LAUSR

Background We investigated the in vitro effects of various phospholipids as emulsifiers on the hydrolysing activities of lipoprotein lipase (LPL) Arg243His against triolein as substrate. LPL Arg243His, identified in a patient with hyperchylomicronaemia, displays severely diminished activity for triolein when emulsified with Triton X-100. Methods Lipolytic activities of plasma obtained by heparin injection from a homozygous patient with LPL Arg243His were analysed using triolein emulsified with phosphatidylcholine (PC), phosphatidylethanolamine (PE), phosphatidylserine (PS), phosphatidylinositol (PI), lysophosphatidylcholine (LPC), or Triton X-100 as substrates.

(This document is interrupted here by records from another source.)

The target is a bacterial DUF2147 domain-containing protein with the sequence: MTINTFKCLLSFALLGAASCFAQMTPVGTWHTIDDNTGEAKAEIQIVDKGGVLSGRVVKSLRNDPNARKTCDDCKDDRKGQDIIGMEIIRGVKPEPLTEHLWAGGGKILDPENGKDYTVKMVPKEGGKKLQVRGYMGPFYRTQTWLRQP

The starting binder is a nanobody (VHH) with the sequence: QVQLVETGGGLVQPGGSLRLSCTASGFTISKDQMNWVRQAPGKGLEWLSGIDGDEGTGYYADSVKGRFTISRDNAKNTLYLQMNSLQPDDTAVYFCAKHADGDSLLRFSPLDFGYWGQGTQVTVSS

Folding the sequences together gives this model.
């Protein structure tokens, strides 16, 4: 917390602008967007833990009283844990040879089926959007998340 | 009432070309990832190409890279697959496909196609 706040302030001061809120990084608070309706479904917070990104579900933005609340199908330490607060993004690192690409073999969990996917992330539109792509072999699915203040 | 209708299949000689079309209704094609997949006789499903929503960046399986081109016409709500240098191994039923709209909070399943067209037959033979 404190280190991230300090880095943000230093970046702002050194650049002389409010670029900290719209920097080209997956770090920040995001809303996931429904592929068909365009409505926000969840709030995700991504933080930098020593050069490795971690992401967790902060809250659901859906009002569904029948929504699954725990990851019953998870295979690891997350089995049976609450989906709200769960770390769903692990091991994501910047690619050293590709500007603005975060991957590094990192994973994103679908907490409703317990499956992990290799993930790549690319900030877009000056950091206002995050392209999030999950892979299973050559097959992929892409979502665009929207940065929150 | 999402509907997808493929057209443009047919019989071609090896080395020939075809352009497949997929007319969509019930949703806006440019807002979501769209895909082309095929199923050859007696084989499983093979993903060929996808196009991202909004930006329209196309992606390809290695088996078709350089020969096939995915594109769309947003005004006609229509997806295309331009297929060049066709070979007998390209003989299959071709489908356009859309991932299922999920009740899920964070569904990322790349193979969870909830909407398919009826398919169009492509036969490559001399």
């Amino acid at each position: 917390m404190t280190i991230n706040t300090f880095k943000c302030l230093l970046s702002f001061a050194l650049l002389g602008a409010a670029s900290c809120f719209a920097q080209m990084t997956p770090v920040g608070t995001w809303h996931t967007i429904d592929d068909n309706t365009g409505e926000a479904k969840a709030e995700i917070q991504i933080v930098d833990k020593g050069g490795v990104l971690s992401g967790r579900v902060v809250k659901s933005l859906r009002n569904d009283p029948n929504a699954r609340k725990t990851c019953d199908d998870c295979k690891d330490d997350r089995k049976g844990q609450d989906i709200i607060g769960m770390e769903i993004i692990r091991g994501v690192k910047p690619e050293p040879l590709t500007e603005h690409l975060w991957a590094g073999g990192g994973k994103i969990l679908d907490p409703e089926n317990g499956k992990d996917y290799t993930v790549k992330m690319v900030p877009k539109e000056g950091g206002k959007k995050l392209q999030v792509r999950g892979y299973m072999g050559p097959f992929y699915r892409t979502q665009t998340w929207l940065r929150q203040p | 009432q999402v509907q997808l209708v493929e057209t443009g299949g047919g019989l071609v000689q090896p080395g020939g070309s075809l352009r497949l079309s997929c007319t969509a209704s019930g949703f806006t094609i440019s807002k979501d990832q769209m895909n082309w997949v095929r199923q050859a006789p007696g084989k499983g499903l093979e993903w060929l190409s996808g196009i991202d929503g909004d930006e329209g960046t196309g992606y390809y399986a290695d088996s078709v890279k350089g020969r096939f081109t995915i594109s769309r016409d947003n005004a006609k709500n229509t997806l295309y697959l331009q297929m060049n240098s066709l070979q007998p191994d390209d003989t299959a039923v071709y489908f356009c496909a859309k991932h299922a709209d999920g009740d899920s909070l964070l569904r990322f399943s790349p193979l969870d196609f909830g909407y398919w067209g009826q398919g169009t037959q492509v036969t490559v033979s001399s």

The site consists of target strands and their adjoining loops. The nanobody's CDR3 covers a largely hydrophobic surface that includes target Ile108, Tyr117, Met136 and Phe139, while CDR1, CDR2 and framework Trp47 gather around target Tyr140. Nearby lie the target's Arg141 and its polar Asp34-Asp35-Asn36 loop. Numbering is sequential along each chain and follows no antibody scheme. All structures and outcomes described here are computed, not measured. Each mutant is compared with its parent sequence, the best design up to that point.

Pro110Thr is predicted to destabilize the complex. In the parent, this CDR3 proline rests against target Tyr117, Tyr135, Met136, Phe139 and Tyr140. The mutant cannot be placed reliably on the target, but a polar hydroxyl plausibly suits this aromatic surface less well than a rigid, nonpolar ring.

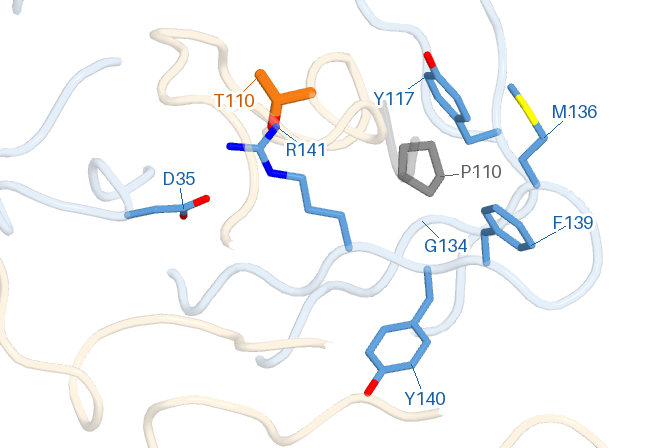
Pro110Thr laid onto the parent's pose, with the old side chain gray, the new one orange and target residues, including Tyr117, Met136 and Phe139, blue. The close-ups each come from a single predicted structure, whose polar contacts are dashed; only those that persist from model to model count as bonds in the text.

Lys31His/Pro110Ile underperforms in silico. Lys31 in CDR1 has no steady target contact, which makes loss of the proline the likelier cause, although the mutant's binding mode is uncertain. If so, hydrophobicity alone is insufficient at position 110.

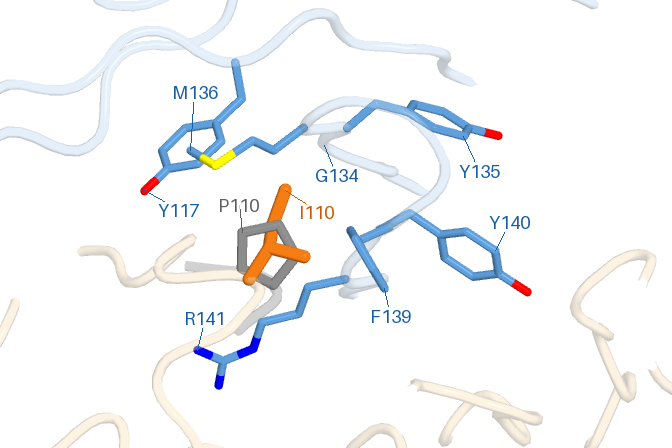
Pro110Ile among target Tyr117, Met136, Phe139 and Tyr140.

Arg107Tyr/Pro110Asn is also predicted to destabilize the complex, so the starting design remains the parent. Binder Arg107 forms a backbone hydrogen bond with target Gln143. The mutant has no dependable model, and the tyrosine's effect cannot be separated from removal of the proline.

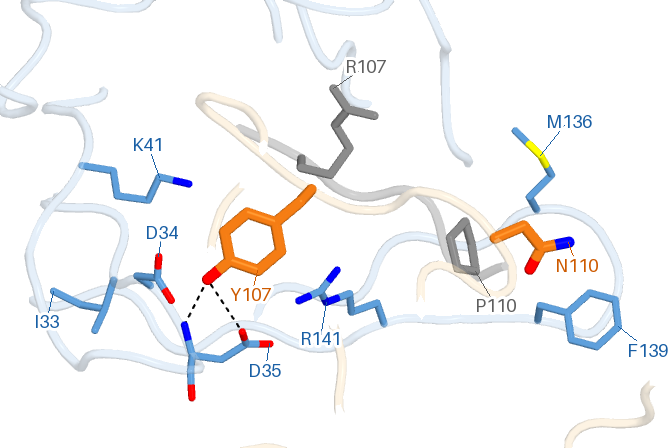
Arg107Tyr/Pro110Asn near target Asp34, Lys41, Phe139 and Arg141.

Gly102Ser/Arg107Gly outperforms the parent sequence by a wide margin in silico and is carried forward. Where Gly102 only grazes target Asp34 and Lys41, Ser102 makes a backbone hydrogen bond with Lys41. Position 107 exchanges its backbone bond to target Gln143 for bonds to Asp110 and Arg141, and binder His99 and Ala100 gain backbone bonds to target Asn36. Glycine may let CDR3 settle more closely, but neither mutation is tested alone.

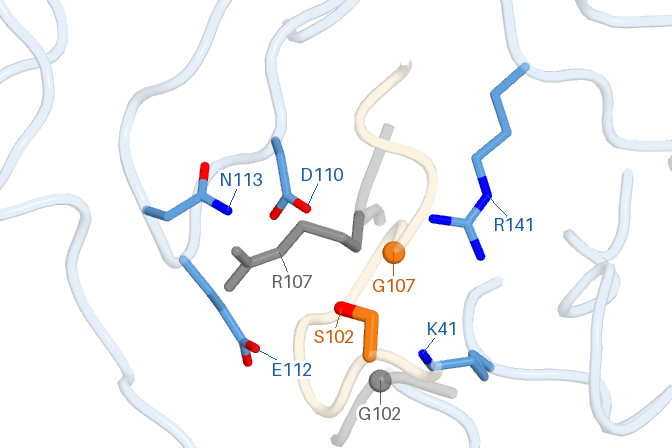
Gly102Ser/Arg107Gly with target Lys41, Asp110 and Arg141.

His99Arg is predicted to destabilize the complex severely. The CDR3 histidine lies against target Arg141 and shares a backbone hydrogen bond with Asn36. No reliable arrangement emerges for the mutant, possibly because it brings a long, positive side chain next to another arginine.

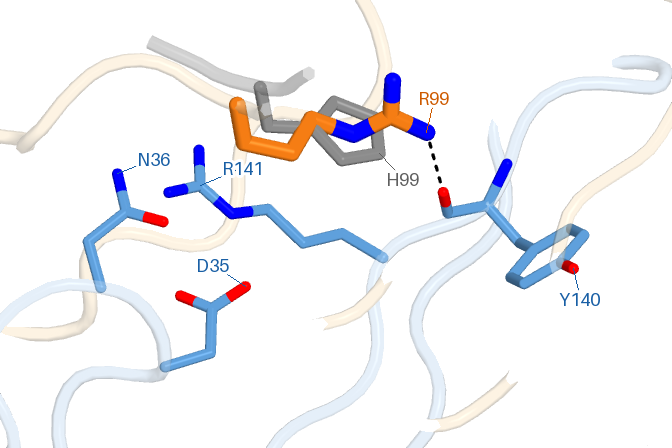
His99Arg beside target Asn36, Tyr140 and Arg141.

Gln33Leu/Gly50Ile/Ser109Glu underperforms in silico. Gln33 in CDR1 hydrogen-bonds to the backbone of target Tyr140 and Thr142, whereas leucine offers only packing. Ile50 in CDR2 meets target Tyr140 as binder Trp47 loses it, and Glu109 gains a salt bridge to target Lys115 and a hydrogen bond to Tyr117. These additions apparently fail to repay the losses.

Results The hydrolysing activities of the patient’s plasma for triolein emulsified with PC, PE, PS, PI, LPC and Triton X-100 were 9.22 ± 1.06 μmol/ml/h/ngLPL, 2.94 ± 1.60 μmol/ml/h/ng LPL, 3.72 ± 1.63 μmol/ml/h/ng LPL, 3.40 ± 1.20 μmol/ml/h/ngLPL, 3.72 ± 1.96 μmol/ml/h/ngLPL and 7.80 ± 4.48 μmol/ml/h/ng LPL, respectively. Thus, the specific activities of the patient’s LPL determined with triolein emulsified with PC were significantly higher than those with PE, PS, PI or LPC as emulsifiers. Relative to the activities of normal plasma measured with PC, PE, PS, PI and LPC as emulsifiers, the mutant’s activities were 49.1 ± 5.2%, 44.1 ± 5.7%, 31.7 ± 12.6%, 19.2 ± 6.9% and 23.8 ± 11.3%, respectively. Using PC, PE, PS, PI and LPC as emulsifiers, the mutant’s activities for triolein-lipolysis relative to normal were significantly increased in comparison to the relative activity measured with the classical emulsifier, Triton X-100 (12.9 ± 6.7%). Conclusions Impaired triolein hydrolysis by LPL Arg243His was partially ameliorated by triolein emulsification with phospholipids. The in vitro analysis of triolein hydrolysis using various phospholipid emulsifiers may be useful for the further understanding of impaired LPL function.